Your task: How many lines in the data below contain the string "against"? State that number only.

Dataset excerpts
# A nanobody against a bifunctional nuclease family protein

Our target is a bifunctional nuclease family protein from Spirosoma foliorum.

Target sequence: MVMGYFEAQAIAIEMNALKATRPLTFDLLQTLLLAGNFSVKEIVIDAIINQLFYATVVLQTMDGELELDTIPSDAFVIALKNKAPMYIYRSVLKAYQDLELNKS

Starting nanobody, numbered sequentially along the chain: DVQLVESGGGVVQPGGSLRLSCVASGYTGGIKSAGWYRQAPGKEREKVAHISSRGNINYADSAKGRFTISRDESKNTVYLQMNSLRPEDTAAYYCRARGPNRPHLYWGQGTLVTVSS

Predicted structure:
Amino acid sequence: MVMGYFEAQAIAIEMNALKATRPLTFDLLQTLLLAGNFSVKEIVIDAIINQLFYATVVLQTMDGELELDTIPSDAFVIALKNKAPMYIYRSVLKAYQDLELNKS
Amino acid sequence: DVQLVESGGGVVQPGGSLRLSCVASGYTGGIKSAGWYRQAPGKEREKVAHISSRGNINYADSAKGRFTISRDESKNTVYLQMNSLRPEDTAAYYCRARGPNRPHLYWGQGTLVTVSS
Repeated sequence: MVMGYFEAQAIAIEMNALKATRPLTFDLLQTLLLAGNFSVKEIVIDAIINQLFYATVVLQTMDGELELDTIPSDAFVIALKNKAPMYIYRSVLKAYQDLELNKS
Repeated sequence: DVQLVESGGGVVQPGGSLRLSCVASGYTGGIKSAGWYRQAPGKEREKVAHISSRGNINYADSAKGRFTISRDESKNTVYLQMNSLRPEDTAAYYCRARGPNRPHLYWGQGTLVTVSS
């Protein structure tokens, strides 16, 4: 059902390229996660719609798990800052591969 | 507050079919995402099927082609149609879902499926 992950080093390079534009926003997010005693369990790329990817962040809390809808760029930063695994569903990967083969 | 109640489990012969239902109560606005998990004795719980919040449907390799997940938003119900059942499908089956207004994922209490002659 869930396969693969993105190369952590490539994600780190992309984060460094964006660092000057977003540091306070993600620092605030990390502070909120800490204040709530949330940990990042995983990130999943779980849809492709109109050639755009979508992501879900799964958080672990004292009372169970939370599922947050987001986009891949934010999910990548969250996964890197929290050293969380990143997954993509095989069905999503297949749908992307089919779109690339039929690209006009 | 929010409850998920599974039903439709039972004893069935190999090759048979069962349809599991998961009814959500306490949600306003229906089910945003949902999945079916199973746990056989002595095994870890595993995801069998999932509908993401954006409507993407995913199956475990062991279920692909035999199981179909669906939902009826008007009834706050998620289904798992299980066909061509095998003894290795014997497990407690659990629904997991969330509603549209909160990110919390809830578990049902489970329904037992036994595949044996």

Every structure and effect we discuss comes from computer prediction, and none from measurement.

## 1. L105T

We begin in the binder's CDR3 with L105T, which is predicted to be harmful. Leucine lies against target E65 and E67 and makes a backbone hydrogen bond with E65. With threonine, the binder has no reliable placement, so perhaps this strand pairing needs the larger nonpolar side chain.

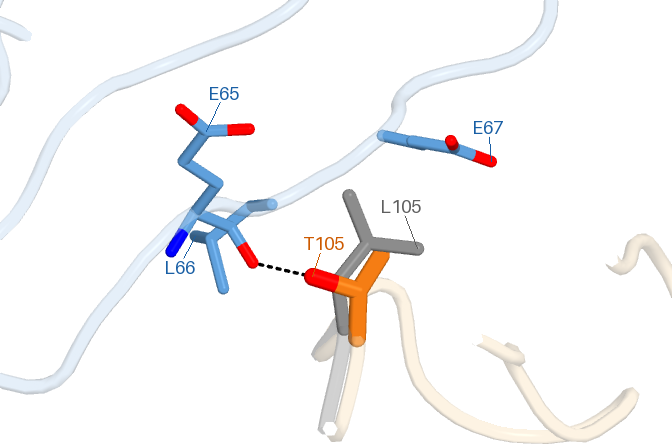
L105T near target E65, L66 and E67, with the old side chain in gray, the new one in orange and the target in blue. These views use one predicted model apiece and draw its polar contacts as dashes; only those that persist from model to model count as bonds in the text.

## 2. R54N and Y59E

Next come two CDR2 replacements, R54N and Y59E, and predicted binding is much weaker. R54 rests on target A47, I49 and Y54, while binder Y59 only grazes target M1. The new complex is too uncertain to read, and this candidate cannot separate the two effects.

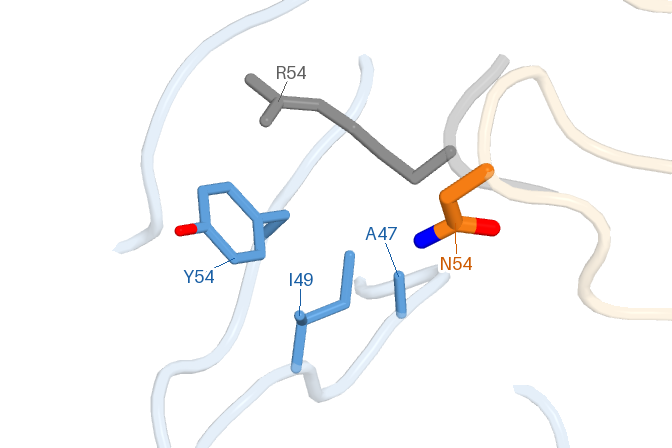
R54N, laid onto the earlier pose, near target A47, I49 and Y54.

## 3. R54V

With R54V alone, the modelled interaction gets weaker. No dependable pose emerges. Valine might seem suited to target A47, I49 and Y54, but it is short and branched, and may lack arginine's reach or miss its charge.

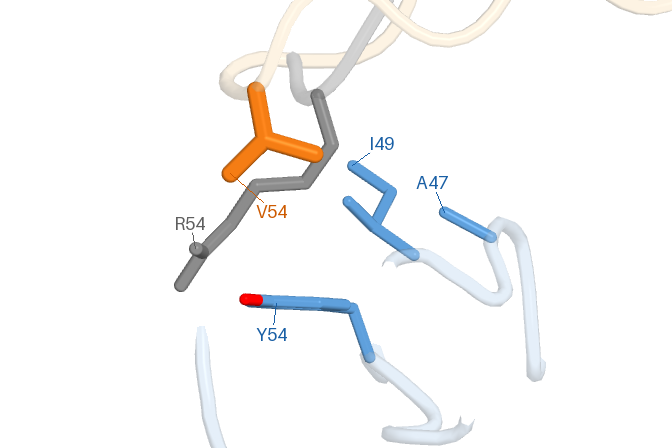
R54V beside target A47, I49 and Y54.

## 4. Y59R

Solution below: 2